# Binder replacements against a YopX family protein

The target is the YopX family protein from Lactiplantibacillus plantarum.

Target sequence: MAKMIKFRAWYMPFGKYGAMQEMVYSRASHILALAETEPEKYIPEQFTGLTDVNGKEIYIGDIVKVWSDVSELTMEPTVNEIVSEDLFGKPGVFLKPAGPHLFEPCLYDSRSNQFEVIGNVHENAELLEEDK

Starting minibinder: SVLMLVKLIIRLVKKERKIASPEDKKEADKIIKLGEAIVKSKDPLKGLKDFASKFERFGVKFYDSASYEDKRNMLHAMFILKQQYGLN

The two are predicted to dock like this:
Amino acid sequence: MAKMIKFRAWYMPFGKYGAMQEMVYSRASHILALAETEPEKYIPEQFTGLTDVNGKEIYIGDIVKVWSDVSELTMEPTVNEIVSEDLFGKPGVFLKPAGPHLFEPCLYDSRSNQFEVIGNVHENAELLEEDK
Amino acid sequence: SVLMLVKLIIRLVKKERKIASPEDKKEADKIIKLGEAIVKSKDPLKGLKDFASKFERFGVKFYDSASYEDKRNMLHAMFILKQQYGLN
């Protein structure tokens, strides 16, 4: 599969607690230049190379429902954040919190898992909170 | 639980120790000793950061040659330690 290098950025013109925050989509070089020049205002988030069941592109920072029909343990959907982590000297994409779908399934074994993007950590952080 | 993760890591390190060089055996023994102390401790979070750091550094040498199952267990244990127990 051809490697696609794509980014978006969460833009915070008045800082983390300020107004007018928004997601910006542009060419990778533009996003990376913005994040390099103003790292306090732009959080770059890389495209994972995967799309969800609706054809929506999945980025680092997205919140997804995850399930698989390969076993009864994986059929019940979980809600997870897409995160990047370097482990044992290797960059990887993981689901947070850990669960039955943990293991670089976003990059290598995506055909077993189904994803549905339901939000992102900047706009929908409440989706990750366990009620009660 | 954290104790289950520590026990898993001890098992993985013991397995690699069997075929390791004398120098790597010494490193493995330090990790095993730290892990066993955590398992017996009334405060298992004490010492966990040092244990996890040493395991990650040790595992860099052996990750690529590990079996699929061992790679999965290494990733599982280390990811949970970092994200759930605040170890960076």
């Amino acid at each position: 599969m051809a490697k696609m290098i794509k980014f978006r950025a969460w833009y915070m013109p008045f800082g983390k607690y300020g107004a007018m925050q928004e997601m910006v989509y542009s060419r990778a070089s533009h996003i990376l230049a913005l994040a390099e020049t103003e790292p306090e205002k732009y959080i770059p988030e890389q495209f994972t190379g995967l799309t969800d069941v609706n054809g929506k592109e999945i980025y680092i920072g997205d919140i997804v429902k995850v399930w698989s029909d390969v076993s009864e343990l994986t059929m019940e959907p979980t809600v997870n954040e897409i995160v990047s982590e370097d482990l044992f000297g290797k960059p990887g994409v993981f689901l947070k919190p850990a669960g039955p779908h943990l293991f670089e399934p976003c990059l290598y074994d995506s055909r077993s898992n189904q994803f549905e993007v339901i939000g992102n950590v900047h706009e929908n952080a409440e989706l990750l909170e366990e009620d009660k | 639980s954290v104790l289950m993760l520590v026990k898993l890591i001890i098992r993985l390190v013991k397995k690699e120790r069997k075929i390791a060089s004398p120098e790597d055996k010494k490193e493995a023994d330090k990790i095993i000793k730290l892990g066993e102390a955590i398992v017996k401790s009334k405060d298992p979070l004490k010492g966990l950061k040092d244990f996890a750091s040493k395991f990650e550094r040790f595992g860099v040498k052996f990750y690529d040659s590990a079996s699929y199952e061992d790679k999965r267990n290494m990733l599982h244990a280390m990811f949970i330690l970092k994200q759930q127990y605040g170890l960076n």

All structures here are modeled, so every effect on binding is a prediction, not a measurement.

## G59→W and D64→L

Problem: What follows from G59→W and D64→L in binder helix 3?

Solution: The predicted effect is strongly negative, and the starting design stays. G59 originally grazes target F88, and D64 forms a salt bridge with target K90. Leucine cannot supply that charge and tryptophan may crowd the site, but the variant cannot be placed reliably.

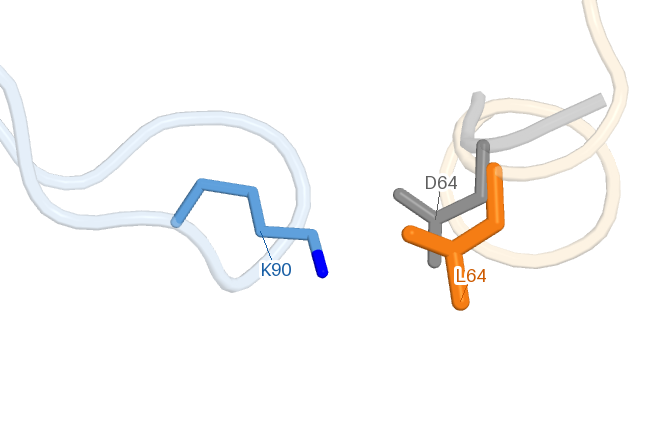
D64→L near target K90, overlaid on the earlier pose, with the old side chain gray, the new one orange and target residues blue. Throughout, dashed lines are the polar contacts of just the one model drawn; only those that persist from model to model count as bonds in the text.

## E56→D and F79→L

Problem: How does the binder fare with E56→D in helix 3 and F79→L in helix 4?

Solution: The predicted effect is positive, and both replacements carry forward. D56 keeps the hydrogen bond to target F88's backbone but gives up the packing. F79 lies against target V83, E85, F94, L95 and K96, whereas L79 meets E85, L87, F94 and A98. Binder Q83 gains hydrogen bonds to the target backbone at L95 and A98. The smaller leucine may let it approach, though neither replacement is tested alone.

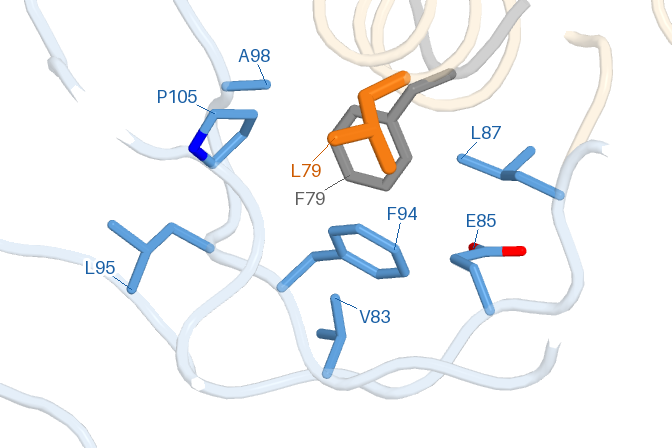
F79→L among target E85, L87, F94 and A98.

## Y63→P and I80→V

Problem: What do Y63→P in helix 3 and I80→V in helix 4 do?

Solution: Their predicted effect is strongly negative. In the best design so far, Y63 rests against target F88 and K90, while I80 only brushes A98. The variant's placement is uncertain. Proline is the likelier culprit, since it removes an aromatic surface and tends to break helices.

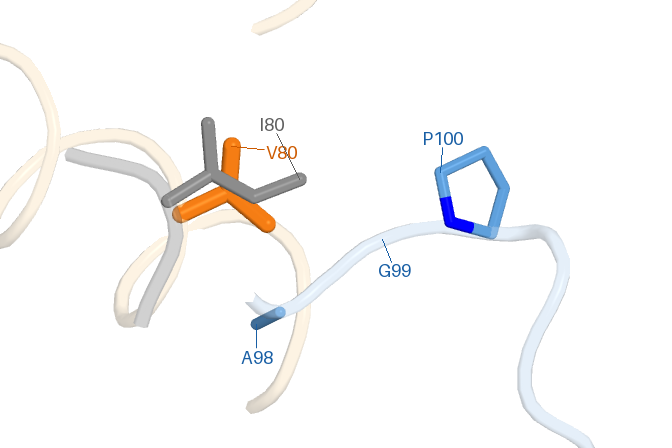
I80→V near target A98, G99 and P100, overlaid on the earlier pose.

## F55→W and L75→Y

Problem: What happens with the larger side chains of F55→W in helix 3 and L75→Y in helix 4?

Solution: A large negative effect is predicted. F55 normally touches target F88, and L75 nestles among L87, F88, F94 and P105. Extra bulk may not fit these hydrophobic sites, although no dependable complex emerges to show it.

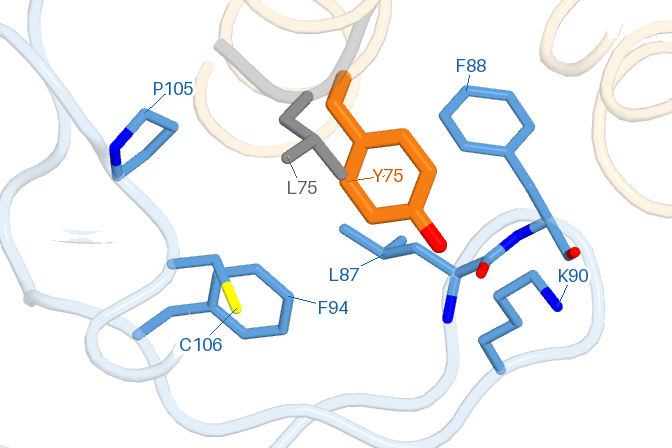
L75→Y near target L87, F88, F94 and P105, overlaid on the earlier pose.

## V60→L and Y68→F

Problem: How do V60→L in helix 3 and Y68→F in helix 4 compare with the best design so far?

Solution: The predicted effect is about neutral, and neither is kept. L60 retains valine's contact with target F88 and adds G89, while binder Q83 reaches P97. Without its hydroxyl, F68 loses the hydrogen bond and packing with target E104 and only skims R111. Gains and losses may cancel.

** Instructions for the task **
Isolate the lines above that contain the word "pose" and copy them.

** Answer to the problem **
D64→L near target K90, overlaid on the earlier pose, with the old side chain gray, the new one orange and target residues blue. Throughout, dashed lines are the polar contacts of just the one model drawn; only those that persist from model to model count as bonds in the text.
I80→V near target A98, G99 and P100, overlaid on the earlier pose.
L75→Y near target L87, F88, F94 and P105, overlaid on the earlier pose.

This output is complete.